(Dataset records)
..........

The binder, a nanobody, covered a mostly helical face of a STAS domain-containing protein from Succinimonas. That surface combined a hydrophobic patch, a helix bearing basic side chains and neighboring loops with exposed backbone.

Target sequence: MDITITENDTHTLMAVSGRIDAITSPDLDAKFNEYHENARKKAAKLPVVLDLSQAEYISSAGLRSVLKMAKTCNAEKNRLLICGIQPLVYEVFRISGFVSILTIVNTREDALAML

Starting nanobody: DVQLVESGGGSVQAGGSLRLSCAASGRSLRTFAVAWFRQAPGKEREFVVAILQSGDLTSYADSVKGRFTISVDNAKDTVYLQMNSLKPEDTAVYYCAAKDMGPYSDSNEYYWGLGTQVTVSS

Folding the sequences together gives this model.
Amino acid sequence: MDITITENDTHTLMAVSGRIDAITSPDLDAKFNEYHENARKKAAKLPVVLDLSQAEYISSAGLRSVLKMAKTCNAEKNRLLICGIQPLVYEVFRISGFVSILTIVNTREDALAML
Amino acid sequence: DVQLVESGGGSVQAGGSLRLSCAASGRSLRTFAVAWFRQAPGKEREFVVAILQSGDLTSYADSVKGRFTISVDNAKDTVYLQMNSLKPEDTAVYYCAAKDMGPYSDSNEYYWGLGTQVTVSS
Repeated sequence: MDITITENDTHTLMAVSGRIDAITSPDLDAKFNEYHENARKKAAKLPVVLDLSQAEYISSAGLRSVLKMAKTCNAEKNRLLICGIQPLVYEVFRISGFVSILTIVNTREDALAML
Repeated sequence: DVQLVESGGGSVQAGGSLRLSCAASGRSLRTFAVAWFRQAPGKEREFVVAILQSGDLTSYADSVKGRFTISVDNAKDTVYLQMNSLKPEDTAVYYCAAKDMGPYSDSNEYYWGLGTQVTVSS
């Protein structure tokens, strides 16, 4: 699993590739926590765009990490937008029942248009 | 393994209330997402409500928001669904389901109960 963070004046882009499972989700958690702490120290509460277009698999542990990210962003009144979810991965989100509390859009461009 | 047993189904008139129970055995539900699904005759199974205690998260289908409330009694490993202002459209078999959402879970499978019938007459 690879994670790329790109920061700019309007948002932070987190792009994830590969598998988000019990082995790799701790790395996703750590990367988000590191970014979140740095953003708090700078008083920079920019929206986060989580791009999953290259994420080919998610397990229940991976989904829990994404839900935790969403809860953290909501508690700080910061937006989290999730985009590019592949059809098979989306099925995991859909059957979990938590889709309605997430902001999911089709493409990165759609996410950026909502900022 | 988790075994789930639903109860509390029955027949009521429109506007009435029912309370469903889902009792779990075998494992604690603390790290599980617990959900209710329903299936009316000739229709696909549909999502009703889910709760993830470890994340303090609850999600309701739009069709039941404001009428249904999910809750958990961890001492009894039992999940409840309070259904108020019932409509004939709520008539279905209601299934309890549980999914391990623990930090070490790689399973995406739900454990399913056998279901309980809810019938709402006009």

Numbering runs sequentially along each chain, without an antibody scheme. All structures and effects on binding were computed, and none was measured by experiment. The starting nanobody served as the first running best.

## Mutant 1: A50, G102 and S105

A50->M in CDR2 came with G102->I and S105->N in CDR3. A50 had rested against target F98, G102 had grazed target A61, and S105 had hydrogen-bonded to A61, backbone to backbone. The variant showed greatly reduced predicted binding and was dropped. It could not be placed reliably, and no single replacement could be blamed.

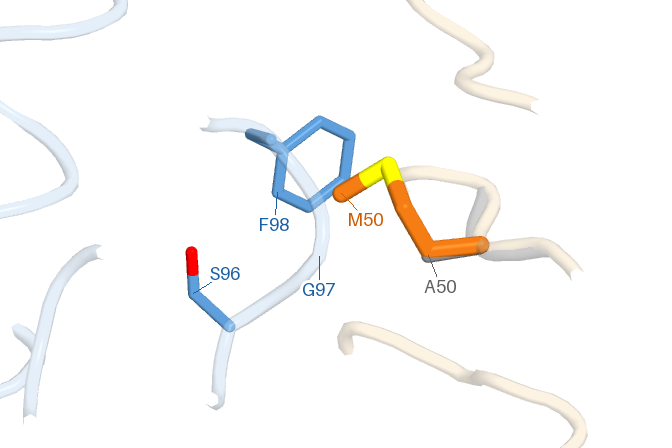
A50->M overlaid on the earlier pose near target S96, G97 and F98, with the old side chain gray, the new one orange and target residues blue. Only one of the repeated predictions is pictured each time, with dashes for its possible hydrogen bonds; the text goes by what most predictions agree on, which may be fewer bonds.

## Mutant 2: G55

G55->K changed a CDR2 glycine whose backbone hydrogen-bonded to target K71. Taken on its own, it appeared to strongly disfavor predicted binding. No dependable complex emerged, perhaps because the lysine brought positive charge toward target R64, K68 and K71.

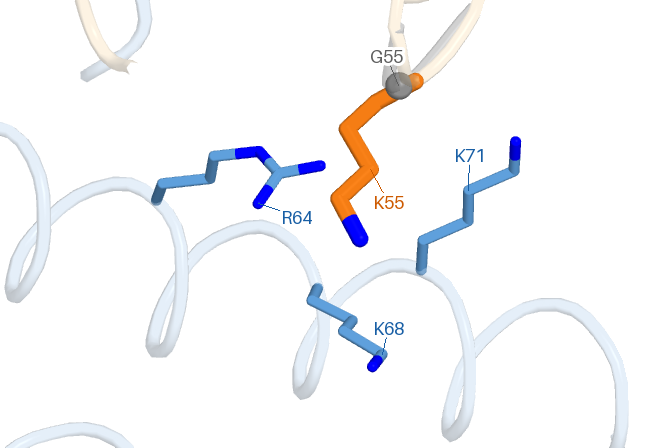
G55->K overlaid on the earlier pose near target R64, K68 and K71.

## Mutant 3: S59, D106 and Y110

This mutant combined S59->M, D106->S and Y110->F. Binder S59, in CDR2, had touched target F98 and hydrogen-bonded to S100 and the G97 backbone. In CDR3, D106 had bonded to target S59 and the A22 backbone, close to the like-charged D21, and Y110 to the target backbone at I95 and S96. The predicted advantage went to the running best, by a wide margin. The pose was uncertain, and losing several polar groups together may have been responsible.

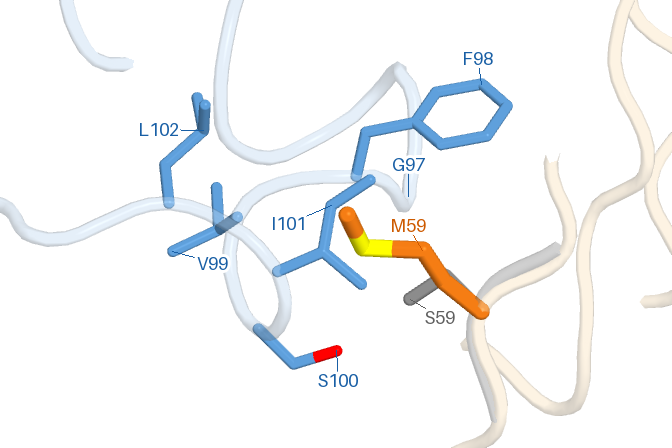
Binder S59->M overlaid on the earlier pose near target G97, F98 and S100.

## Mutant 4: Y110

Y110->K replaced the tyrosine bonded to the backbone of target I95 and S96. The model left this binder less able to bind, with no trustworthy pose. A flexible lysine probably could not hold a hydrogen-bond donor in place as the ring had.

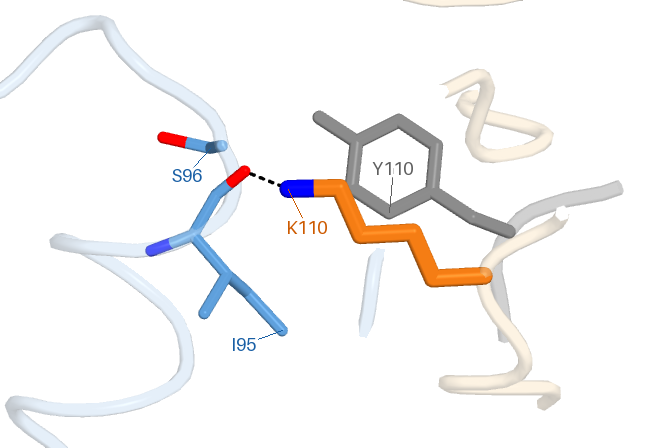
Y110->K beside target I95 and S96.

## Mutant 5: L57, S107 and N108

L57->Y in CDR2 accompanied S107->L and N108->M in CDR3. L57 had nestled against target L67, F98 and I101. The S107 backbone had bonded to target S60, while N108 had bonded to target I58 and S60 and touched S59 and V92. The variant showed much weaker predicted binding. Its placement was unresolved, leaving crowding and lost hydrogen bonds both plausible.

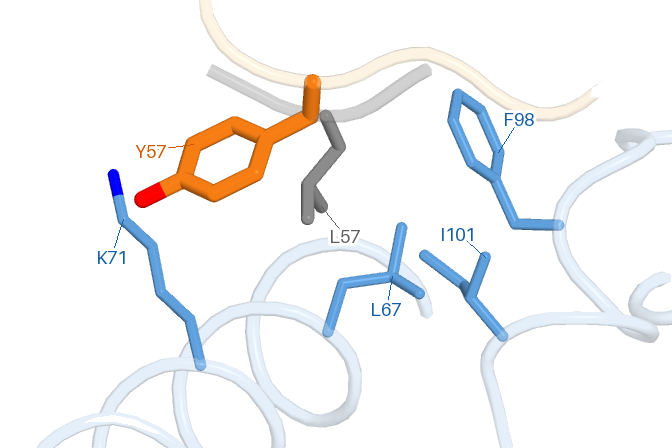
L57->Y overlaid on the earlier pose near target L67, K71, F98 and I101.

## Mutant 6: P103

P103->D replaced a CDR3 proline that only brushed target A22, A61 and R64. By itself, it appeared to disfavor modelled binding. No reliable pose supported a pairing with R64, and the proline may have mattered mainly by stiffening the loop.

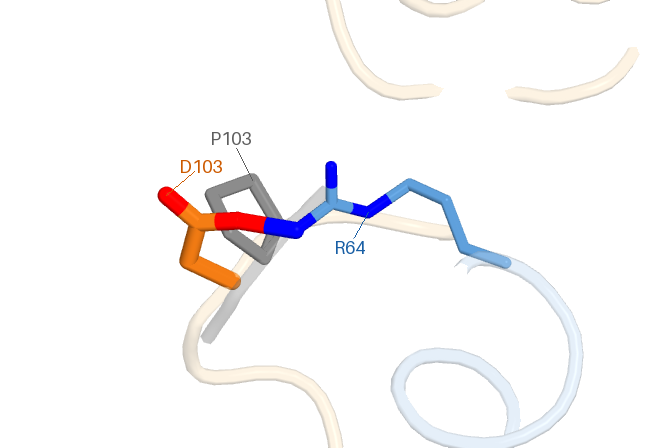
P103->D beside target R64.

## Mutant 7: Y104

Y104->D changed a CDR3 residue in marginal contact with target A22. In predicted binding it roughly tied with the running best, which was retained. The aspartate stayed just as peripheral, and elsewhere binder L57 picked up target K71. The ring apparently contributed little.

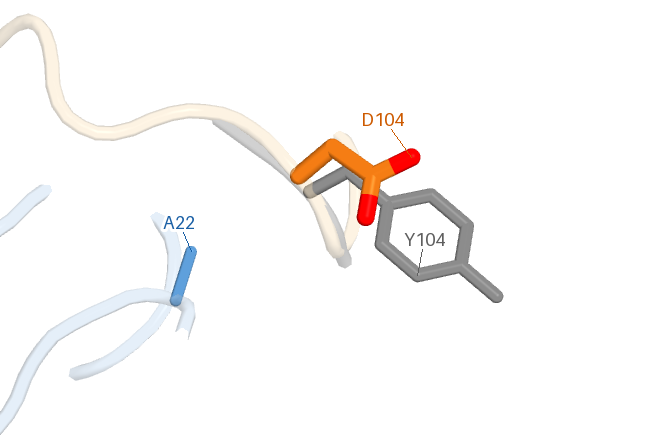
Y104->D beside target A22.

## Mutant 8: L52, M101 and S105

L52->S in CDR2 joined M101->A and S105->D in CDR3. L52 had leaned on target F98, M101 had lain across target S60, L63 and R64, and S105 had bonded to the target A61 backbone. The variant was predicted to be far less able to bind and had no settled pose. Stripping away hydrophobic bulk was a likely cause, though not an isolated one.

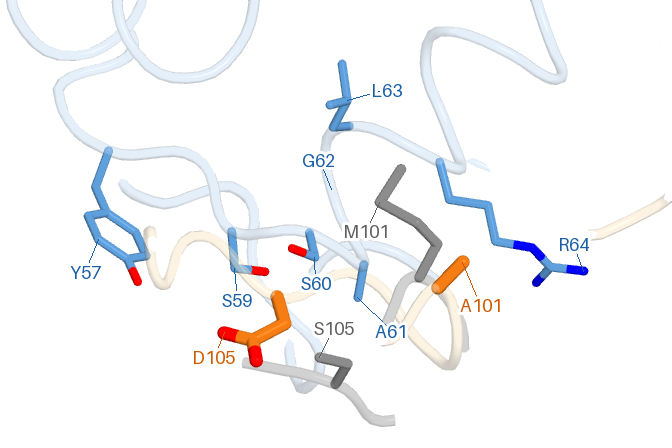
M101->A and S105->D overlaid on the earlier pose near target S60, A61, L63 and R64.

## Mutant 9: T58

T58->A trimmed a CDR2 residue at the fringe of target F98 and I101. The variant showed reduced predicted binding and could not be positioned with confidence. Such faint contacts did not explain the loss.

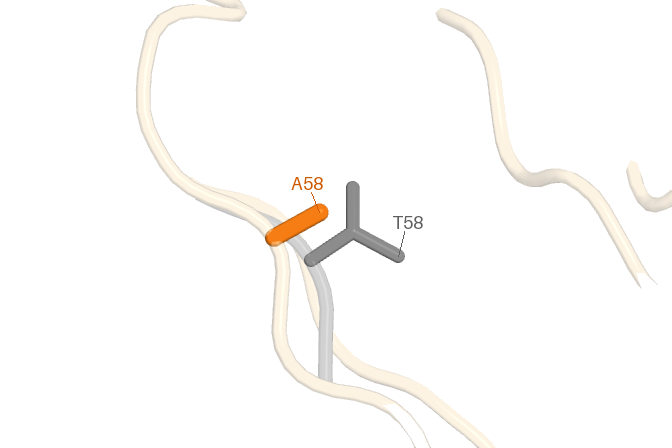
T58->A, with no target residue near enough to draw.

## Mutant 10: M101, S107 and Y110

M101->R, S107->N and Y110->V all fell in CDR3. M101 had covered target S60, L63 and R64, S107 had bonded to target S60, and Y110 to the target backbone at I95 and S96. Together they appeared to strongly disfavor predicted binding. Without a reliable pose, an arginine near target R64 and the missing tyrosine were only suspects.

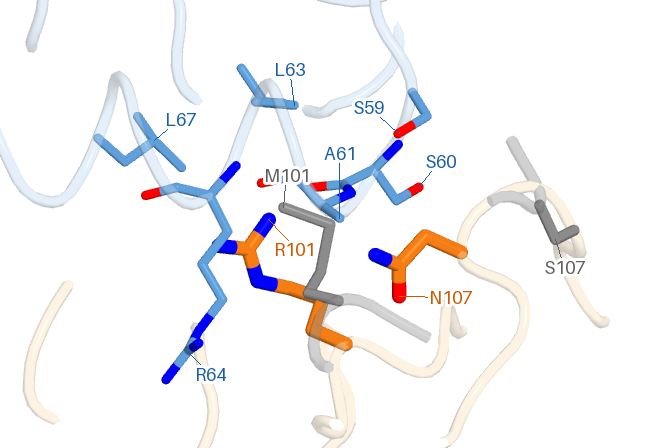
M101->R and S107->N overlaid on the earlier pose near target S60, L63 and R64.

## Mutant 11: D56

..........

■ Task details:
Going by the entries above, repeat exactly the lines that start at the line with "This mutant combined" and go on through the line with "## Mutant 6: P103". Pictures are not part of the copy.

■ Answer to this task:
This mutant combined S59->M, D106->S and Y110->F. Binder S59, in CDR2, had touched target F98 and hydrogen-bonded to S100 and the G97 backbone. In CDR3, D106 had bonded to target S59 and the A22 backbone, close to the like-charged D21, and Y110 to the target backbone at I95 and S96. The predicted advantage went to the running best, by a wide margin. The pose was uncertain, and losing several polar groups together may have been responsible.

Binder S59->M overlaid on the earlier pose near target G97, F98 and S100.

## Mutant 4: Y110

Y110->K replaced the tyrosine bonded to the backbone of target I95 and S96. The model left this binder less able to bind, with no trustworthy pose. A flexible lysine probably could not hold a hydrogen-bond donor in place as the ring had.

Y110->K beside target I95 and S96.

## Mutant 5: L57, S107 and N108

L57->Y in CDR2 accompanied S107->L and N108->M in CDR3. L57 had nestled against target L67, F98 and I101. The S107 backbone had bonded to target S60, while N108 had bonded to target I58 and S60 and touched S59 and V92. The variant showed much weaker predicted binding. Its placement was unresolved, leaving crowding and lost hydrogen bonds both plausible.

L57->Y overlaid on the earlier pose near target L67, K71, F98 and I101.

## Mutant 6: P103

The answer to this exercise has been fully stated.